Print every line of the listing below, starting with the line that holds "7. Think of" and going on through the line that holds "L59E laid onto", both included, and print nothing else.

## Extracted entries
================
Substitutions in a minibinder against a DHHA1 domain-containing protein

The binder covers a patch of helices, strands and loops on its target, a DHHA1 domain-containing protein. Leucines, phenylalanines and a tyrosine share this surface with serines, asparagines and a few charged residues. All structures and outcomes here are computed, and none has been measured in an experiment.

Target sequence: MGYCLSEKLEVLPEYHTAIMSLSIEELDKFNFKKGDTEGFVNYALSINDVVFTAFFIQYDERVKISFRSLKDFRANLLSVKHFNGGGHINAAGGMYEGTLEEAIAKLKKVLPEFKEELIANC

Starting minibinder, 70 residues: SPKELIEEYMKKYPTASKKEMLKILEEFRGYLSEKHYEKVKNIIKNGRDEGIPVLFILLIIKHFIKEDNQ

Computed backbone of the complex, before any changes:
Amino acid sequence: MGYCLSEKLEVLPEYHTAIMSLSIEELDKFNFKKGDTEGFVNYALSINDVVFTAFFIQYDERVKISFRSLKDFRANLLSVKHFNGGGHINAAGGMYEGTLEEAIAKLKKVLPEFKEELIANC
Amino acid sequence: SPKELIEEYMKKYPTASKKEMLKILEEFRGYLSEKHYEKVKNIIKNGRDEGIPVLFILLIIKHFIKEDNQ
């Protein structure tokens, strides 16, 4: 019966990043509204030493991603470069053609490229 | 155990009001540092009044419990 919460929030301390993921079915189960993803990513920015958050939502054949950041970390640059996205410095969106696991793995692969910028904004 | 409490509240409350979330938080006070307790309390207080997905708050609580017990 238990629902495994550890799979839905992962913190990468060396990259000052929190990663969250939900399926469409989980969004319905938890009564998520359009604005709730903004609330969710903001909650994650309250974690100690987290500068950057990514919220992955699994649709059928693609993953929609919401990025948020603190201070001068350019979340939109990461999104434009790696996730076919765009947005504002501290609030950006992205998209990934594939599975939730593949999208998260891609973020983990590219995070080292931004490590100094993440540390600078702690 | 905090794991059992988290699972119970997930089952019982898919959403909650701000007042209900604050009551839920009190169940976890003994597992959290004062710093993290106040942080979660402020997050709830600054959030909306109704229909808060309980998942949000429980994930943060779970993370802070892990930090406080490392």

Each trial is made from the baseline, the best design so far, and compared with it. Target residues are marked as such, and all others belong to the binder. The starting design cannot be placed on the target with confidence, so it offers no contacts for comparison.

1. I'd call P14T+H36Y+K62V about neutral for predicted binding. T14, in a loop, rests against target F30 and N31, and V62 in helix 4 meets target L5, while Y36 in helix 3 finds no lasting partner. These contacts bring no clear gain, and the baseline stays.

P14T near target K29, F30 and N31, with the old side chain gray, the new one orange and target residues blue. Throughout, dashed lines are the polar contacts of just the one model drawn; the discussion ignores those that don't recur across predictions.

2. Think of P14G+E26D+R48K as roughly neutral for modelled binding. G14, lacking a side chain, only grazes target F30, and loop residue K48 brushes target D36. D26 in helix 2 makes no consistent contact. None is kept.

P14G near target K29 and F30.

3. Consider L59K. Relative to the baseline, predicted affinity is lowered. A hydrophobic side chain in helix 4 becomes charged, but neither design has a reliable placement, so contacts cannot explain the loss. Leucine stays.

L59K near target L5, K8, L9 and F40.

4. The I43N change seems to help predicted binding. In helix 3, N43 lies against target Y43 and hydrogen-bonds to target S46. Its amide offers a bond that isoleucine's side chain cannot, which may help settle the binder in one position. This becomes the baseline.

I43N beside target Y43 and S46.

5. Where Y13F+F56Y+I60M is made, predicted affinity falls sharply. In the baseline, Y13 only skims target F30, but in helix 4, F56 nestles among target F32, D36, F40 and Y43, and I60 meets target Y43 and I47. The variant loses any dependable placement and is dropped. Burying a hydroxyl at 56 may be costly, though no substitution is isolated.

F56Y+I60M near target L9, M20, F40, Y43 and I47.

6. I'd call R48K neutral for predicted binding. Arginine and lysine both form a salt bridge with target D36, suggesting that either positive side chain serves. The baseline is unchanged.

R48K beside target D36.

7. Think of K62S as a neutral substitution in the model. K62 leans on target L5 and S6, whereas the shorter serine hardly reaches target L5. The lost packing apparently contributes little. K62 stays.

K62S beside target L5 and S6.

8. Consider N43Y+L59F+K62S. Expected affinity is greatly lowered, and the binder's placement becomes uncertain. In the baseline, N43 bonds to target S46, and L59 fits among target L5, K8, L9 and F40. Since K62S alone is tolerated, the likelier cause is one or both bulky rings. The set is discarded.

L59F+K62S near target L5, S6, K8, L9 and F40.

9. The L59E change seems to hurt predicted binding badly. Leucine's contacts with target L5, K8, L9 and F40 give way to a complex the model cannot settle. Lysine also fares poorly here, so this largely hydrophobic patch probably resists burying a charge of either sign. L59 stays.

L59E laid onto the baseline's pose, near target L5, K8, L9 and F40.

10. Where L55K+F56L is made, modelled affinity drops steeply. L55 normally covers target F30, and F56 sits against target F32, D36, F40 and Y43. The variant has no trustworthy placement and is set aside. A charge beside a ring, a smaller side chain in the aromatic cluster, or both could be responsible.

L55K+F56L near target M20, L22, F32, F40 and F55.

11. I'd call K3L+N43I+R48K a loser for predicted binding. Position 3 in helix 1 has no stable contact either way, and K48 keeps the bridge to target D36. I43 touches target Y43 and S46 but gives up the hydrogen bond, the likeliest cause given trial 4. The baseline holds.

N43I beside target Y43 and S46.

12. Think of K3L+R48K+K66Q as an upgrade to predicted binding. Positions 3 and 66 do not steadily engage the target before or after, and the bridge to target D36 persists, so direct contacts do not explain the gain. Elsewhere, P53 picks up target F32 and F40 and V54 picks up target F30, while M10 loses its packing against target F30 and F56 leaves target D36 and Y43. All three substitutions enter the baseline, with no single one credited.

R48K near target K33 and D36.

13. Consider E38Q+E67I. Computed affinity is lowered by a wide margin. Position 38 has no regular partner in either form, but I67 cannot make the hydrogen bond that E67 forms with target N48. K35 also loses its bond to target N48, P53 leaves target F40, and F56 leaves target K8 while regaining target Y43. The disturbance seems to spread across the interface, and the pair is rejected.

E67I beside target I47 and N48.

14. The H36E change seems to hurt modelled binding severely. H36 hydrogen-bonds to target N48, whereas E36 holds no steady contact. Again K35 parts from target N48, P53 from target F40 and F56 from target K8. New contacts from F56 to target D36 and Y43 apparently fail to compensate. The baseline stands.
================
## Exercise answer
7. Think of K62S as a neutral substitution in the model. K62 leans on target L5 and S6, whereas the shorter serine hardly reaches target L5. The lost packing apparently contributes little. K62 stays.

K62S beside target L5 and S6.

8. Consider N43Y+L59F+K62S. Expected affinity is greatly lowered, and the binder's placement becomes uncertain. In the baseline, N43 bonds to target S46, and L59 fits among target L5, K8, L9 and F40. Since K62S alone is tolerated, the likelier cause is one or both bulky rings. The set is discarded.

L59F+K62S near target L5, S6, K8, L9 and F40.

9. The L59E change seems to hurt predicted binding badly. Leucine's contacts with target L5, K8, L9 and F40 give way to a complex the model cannot settle. Lysine also fares poorly here, so this largely hydrophobic patch probably resists burying a charge of either sign. L59 stays.

L59E laid onto the baseline's pose, near target L5, K8, L9 and F40.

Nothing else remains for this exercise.